IRL defines a model of humans in the environment and then fills in that model by observation. This post’s approach would use a model of agents in the environment to train a NN, but wouldn’t rely on such a model in deployment.
This evades one of the issues with IRL, which is interpreting what choices the human made from the AI’s sensory data.
Wouldn’t the agent have to learn a model of human values at some point? I thought the point of the virtual environment was to provide a place to empirically test a bunch of possible approaches to value learning. I assumed the actual deployment would consist of the predictor interacting with humans in the place of the user agents(although re-reading I notice it doesn’t explicitly say that anywhere, I may have misunderstood)
Yes, it at least tries to learn the model used in constructing the training data (having to specify a good model is definitely an issue it shares with IRL).
An analogy might be how OpenAI trained a robot hand controller by training it in a set of simulations with diverse physical parameters. It then learned the general skill of operating in a wide variety of situations, so then it could be directly used in the real world.
That’s an excellent analogy.
The point of the virtual environment is to train an agent with a generalized ability to learn values. Eventually it would interact with humans (or perhaps human writing, depending on what works), align to our values and then be deployed. It should be fully aligned before trying to optimize the real world!
I see, so you essentially want to meta-learn value learning. Fair enough, although you then have the problem that your meta-learned value-learner might not generalize to the human-value-learning case.
I want to meta-learn value learning and then apply it to the object level case of human values. Hopefully after being tested on a variety of other agents the predictor will be able to learn human goals as well. It’s also possible that a method could be developed to test whether or not the system was properly aligned; I suspect that seeing whether or not it could output the neural net of the user would be a good test (though potentially vulnerable to deception if something goes wrong, and hard to check against humans). But if it learns to reliably understand the connections and weights of other agents, perhaps it can learn to understand the human mind as well.
The idea is very close to approval-directed agents, but with the process automated to provide more training than would be feasible with humans providing the feedback, and potentially with other benefits as well, such as adversarial learning (which a human could not necessarily provide as well as a purpose-trained AI) and learning to reproduce the neural net comprising the user (which would be much easier to try with an AI user than a human, and which could potentially provide a more rigorous test of when the predictor is actually becoming aligned vs developing harmful mesa optimizers).

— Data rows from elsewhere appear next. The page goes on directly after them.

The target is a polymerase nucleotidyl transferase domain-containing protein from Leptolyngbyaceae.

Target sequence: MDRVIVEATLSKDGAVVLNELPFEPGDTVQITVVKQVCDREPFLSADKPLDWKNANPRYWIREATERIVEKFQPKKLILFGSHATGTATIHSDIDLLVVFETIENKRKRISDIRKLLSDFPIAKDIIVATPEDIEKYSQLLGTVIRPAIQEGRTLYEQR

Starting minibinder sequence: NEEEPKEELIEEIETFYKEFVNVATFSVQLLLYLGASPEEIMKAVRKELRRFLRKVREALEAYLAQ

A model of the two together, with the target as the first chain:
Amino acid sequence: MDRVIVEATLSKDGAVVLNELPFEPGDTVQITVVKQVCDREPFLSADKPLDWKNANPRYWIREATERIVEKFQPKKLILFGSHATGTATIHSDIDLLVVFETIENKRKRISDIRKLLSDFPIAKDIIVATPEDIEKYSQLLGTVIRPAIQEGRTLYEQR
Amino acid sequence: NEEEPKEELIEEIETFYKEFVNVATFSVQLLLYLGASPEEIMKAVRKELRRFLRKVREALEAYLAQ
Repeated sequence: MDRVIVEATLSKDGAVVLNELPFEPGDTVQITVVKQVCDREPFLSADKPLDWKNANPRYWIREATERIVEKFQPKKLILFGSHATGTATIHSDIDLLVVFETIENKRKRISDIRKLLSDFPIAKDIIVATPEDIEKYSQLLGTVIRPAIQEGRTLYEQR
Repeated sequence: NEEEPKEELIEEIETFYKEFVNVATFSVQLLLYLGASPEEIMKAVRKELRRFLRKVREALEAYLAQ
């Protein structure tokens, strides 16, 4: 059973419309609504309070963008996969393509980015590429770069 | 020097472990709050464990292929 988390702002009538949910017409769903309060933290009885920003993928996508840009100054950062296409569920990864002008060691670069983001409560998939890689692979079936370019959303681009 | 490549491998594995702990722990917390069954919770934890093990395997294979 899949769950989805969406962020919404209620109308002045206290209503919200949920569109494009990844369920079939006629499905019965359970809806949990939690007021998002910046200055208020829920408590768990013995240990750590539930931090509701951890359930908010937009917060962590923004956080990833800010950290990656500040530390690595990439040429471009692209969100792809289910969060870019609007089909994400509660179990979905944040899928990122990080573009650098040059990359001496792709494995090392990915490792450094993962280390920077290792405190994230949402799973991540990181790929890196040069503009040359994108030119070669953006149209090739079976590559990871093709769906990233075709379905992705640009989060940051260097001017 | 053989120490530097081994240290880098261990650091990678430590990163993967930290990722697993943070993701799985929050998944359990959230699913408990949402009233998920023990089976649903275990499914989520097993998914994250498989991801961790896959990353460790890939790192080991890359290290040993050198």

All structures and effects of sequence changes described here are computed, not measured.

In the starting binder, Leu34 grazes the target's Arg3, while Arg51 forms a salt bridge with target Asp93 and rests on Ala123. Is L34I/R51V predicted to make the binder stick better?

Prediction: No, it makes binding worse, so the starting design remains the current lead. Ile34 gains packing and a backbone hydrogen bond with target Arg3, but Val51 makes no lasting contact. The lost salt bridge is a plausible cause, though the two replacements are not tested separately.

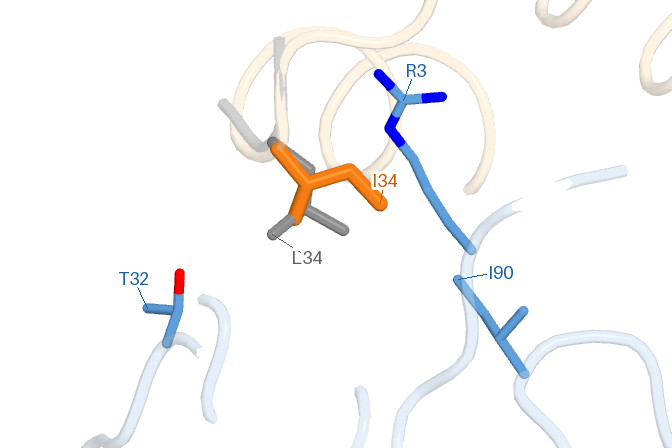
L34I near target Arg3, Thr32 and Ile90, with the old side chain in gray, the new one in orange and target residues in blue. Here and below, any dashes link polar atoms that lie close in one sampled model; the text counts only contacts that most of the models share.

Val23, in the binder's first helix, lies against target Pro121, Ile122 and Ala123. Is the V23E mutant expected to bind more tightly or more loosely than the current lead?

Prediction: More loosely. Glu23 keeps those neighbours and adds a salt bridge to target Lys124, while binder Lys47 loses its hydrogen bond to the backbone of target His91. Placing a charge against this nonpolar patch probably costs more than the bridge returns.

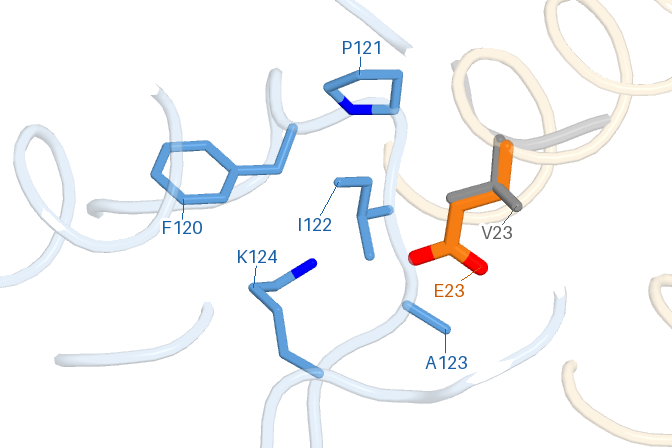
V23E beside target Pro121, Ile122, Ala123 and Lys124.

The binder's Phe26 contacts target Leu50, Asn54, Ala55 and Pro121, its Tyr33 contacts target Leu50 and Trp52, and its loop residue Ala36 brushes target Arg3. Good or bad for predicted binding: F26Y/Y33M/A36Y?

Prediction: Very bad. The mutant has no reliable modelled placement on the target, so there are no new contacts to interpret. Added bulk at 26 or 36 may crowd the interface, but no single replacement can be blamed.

Inverse reinforcement learning, if I understand correctly, involves a human and AI working together. While that might be helpful, it seems unlikely that solely human-supervised learning would work as well as having the option to train a system unsupervised. Certainly this would not have been enough for AlphaGo!
I think IRL just refers to the general setup of trying to infer an agent’s goals from its actions(and possibly communication/interaction with the agent). So you wouldn’t need to learn the human utility function purely from human feedback. Although, I don’t think relying on human feedback would necessarily be a deal-breaker—seems like most of the work of making a powerful AI comes from giving it a good general world model, capabilities etc, and it’s okay if the data specifying human utility is relatively sparse(although still large in objective terms, perhaps many many books long) compared to all the rest of the data the model is being trained on. In the AlphaGo example, this would be kinda like learning the goal state from direct feedback, but getting good at the game through self-play.